Personal information
- Born: 31 October 1905 Durban, Colony of Natal, South Africa
- Died: April 1972 (aged 66)
- Height: 185 cm (6 ft 1 in)
- Weight: 73 kg (161 lb)

Sport
- Sport: Athletics
- Events: 110 m hurdles, decathlon
- Club: University of Cambridge AC Achilles Club

Achievements and titles
- Personal best: 110 mH – 14.6 (1928)

= George Weightman-Smith =

George Collinson Weightman-Smith (31 October 1905 – April 1972) was a South African athlete who competed at the 1928 Summer Olympics.

== Career ==
Weightman-Smith studied at Selwyn College, Cambridge.

Weightman-Smith finished second behind Frederick Gaby in the 120 yards hurdles event at the British 1926 AAA Championships and repeated the feat the following year after finishing second behind Gaby again at the 1927 AAA Championships.

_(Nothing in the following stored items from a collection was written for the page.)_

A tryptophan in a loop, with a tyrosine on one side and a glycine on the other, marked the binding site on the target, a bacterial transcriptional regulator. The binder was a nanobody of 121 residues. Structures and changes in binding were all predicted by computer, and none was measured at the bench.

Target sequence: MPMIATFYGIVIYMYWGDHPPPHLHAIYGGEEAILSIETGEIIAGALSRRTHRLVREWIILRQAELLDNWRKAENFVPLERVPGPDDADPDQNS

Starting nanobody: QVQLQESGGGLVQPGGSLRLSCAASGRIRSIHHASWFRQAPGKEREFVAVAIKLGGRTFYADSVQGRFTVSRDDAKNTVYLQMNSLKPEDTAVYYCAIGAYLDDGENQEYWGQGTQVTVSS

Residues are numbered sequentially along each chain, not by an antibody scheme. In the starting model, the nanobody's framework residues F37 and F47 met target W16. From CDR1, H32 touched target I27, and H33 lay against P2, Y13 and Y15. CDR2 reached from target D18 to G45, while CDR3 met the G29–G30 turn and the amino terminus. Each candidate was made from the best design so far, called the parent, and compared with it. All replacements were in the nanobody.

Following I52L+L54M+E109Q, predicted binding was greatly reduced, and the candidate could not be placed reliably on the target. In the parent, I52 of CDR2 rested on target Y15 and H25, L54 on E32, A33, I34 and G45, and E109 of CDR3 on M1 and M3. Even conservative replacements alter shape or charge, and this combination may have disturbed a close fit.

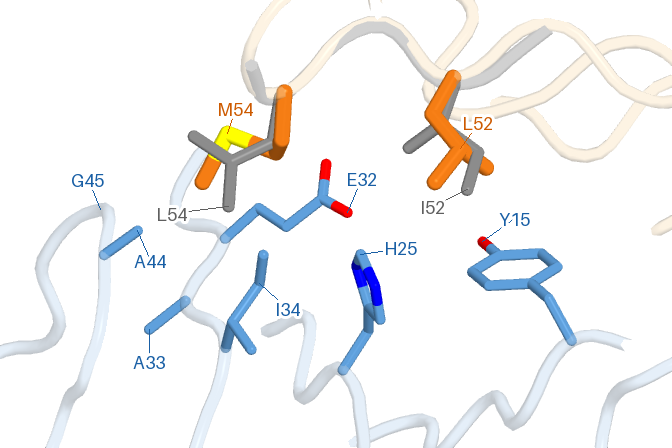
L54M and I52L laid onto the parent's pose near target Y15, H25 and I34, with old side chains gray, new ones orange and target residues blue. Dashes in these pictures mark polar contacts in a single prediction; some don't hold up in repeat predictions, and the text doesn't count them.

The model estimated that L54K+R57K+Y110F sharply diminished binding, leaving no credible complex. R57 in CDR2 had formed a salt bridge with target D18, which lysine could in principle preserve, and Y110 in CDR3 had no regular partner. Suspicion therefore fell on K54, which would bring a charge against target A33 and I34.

He finished second yet again, this time behind Stanley Lay in the javelin event at the 1928 AAA Championships. Shortly afterwards he represented South Africa at the 1928 Olympic Games in Amsterdam, Netherlands, where he finished 21st in the javelin throw and fifth in the 110 m hurdles, behind the teammate Sid Atkinson who won gold; he failed to complete his decathlon program.